◆ **Work task**
Identify and copy all lines of the material where the string "chain" is found.

◆ **Listed records**
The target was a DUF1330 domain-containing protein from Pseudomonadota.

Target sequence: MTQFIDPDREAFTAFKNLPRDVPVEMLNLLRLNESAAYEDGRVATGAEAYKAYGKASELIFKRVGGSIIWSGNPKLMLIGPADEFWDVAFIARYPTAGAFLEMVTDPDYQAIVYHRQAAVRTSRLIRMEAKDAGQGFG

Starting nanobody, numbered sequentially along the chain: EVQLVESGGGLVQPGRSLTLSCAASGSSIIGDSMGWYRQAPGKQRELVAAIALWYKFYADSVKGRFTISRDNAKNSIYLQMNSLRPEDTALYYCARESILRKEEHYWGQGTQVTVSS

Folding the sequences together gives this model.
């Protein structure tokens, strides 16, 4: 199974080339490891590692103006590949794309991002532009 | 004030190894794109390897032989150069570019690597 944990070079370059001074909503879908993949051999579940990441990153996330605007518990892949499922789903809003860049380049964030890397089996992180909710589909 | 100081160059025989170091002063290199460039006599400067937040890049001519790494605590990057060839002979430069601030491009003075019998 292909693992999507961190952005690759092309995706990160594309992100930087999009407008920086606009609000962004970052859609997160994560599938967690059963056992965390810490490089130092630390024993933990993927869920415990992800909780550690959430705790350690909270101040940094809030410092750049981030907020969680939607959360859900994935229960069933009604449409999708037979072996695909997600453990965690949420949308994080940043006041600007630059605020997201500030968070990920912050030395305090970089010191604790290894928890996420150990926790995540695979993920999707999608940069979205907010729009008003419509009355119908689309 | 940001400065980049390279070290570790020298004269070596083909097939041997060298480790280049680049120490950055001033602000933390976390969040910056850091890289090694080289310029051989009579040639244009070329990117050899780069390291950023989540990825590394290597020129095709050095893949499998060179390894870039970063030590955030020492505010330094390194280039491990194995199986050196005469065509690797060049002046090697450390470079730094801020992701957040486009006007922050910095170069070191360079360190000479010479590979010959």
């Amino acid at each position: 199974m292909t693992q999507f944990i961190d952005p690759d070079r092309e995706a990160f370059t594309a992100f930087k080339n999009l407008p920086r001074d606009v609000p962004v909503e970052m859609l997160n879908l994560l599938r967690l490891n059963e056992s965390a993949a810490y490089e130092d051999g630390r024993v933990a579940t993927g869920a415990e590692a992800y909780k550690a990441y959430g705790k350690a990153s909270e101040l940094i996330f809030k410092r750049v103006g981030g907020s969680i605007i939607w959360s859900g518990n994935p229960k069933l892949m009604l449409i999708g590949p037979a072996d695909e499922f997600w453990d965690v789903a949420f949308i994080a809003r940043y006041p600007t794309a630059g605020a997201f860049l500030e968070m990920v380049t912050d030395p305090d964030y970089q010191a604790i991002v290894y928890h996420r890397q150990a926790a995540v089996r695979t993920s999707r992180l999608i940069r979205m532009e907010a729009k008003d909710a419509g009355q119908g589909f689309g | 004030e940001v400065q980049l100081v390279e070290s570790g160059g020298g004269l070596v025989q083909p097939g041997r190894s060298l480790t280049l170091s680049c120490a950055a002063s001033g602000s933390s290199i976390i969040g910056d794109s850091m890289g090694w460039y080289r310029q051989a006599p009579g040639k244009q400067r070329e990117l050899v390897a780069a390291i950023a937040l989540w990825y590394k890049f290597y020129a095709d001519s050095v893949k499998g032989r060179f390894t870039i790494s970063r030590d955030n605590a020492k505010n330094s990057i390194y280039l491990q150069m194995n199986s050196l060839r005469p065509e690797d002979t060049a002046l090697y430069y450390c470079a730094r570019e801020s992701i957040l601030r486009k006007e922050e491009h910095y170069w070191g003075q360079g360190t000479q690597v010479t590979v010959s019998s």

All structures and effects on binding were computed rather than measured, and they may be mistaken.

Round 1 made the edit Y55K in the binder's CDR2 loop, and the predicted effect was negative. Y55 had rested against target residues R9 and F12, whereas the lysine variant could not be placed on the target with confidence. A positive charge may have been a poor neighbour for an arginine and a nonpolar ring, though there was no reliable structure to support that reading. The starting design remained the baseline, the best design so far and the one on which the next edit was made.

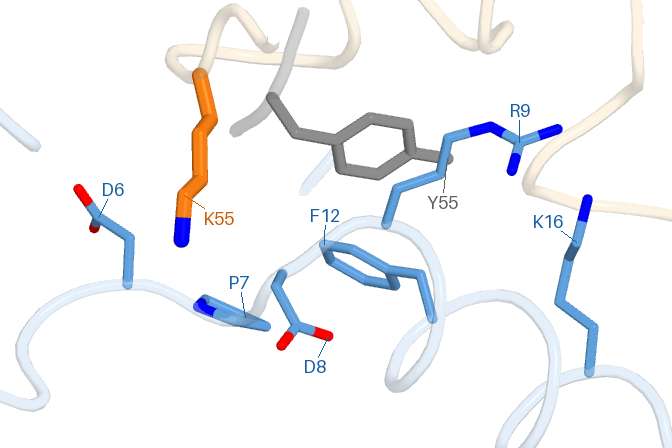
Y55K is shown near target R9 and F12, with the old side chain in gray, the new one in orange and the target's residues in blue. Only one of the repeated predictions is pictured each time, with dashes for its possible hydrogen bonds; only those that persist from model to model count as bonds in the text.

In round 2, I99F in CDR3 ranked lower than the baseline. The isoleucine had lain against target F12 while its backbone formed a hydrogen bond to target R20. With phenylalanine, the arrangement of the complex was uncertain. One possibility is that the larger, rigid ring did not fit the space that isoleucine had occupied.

◆ **Result**
Starting nanobody, numbered sequentially along the chain: EVQLVESGGGLVQPGRSLTLSCAASGSSIIGDSMGWYRQAPGKQRELVAAIALWYKFYADSVKGRFTISRDNAKNSIYLQMNSLRPEDTALYYCARESILRKEEHYWGQGTQVTVSS
Y55K is shown near target R9 and F12, with the old side chain in gray, the new one in orange and the target's residues in blue. Only one of the repeated predictions is pictured each time, with dashes for its possible hydrogen bonds; only those that persist from model to model count as bonds in the text.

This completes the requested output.